*What is expected*
Please return the lines of the data below, word for word, from the first line through the line containing "Predicted starting complex, target".

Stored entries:
§ §
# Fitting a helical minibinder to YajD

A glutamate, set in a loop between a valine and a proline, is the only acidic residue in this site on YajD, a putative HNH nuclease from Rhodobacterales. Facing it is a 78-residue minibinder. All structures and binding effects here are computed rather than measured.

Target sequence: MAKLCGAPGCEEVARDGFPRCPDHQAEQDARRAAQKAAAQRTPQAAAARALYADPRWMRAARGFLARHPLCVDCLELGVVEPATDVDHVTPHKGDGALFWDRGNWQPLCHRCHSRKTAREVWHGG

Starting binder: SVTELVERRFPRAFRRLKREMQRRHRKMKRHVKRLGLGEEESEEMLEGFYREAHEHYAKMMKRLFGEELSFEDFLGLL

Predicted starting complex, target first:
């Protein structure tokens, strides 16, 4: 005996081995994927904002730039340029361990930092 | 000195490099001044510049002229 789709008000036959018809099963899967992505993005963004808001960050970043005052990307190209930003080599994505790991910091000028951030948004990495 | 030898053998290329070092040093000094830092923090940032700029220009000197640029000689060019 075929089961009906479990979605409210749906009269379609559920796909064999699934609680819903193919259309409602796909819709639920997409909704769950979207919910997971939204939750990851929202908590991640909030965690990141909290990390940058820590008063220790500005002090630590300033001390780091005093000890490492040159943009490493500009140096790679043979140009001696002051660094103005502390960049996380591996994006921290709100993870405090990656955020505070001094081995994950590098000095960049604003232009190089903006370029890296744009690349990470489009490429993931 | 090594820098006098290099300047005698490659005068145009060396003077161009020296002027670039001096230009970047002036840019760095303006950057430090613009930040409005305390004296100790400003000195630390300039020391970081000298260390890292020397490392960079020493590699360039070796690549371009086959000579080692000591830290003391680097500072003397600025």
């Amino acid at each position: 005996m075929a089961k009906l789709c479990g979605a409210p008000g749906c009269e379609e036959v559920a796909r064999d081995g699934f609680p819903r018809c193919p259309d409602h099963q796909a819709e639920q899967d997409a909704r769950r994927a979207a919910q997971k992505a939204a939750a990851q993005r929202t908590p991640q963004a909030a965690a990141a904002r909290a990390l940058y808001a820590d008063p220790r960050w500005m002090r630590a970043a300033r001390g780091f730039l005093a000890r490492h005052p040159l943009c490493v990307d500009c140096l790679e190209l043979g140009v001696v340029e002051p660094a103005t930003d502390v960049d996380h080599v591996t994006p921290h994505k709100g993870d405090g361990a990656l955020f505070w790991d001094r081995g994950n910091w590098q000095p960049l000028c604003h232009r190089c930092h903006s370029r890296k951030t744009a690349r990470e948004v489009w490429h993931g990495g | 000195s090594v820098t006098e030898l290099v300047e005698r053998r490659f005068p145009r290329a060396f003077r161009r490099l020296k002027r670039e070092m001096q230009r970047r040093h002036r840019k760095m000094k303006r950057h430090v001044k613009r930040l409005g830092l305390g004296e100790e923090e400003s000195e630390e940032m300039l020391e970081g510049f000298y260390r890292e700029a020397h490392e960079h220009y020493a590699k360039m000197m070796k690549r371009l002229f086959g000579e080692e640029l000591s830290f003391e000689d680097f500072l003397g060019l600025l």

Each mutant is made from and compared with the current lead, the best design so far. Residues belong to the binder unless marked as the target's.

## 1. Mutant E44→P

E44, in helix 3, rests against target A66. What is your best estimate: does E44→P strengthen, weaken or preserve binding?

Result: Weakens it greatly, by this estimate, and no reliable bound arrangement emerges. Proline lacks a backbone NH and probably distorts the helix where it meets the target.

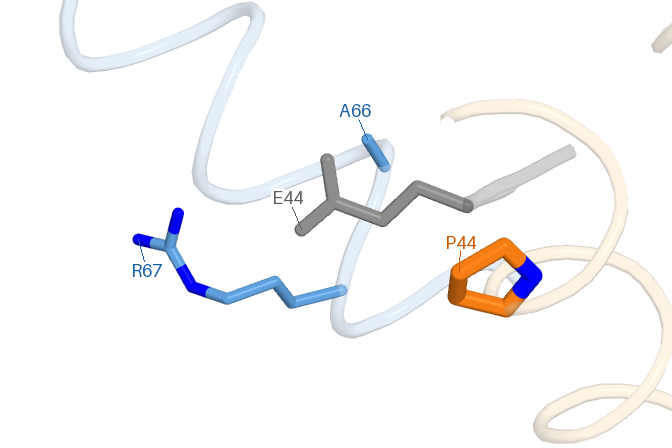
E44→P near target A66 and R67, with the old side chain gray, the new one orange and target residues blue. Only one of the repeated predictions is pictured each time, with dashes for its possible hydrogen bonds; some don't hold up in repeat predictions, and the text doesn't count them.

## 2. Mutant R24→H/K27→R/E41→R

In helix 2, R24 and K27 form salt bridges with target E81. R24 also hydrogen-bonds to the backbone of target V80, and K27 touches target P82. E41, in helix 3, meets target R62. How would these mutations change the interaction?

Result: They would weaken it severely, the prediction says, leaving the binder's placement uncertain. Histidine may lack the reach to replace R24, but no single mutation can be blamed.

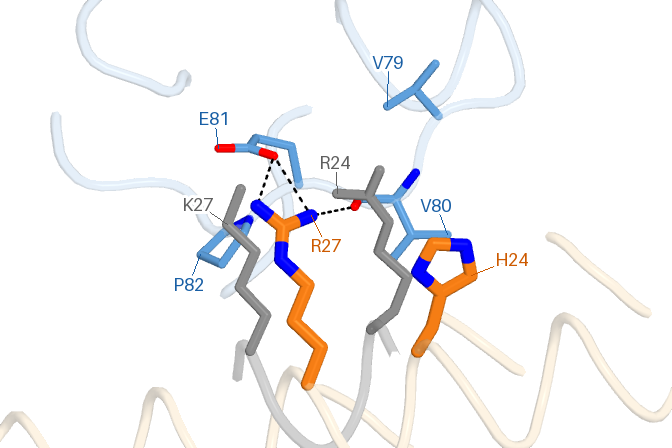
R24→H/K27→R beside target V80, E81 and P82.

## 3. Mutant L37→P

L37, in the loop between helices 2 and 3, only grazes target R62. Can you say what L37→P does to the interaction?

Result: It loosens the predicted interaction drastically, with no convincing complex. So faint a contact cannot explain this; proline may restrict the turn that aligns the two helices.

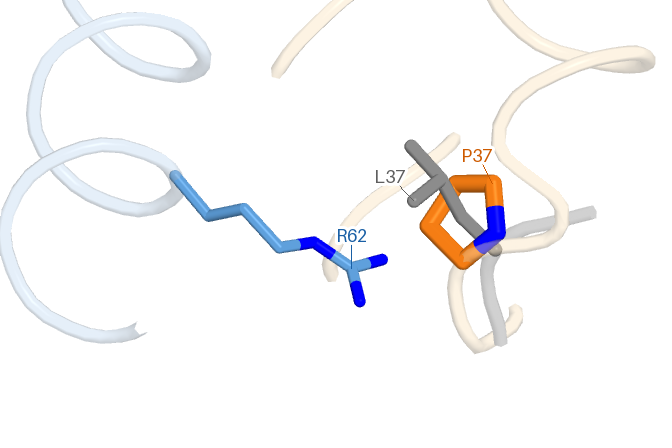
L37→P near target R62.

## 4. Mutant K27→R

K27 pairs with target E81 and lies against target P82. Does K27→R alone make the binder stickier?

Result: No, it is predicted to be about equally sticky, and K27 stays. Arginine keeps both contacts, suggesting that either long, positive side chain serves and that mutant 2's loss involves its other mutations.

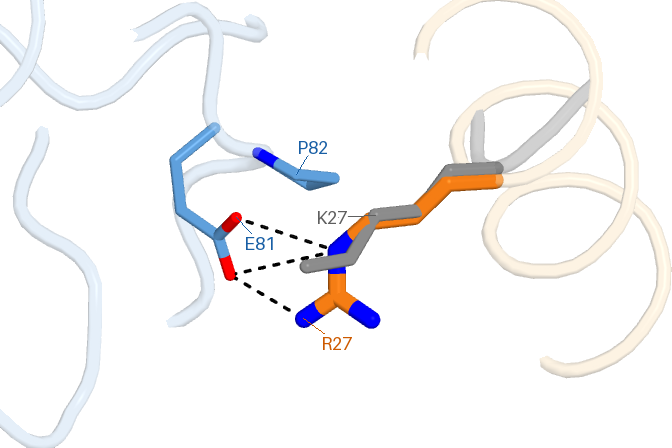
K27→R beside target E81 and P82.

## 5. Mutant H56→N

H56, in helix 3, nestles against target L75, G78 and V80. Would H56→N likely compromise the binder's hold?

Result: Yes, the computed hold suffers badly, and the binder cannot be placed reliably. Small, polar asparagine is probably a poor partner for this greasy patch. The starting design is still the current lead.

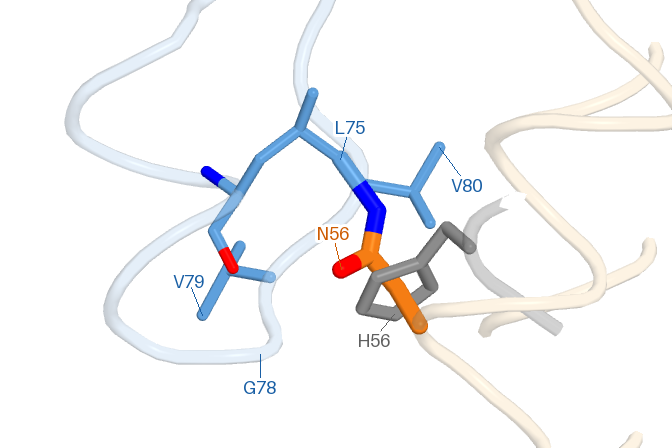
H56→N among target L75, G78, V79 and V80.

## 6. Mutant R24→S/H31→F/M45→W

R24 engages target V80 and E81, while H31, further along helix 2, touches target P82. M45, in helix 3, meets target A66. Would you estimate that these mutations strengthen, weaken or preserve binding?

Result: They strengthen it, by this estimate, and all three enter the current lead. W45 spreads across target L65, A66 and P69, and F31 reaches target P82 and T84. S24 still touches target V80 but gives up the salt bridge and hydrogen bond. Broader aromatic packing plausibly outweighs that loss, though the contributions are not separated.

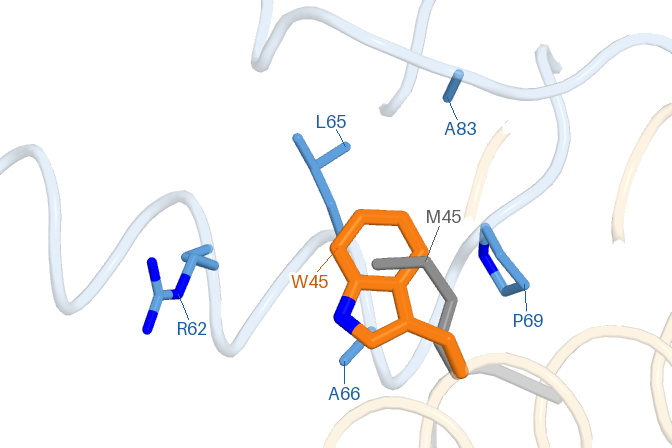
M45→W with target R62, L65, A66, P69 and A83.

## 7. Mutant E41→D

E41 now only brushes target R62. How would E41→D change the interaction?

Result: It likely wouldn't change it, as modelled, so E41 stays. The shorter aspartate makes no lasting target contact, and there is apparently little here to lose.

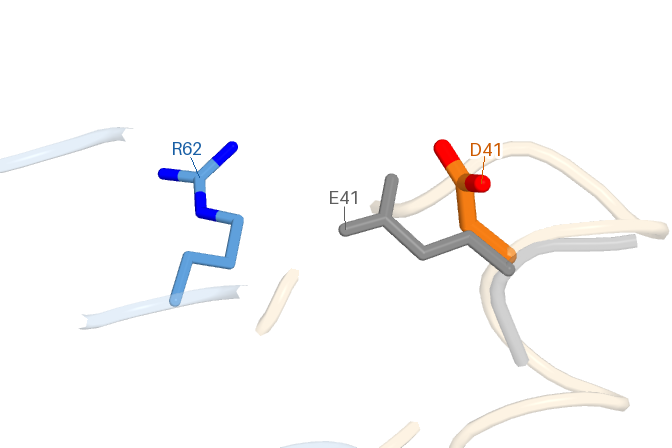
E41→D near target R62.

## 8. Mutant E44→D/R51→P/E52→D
§ §
*The answer*
# Fitting a helical minibinder to YajD

A glutamate, set in a loop between a valine and a proline, is the only acidic residue in this site on YajD, a putative HNH nuclease from Rhodobacterales. Facing it is a 78-residue minibinder. All structures and binding effects here are computed rather than measured.

Target sequence: MAKLCGAPGCEEVARDGFPRCPDHQAEQDARRAAQKAAAQRTPQAAAARALYADPRWMRAARGFLARHPLCVDCLELGVVEPATDVDHVTPHKGDGALFWDRGNWQPLCHRCHSRKTAREVWHGG

Starting binder: SVTELVERRFPRAFRRLKREMQRRHRKMKRHVKRLGLGEEESEEMLEGFYREAHEHYAKMMKRLFGEELSFEDFLGLL

Predicted starting complex, target first:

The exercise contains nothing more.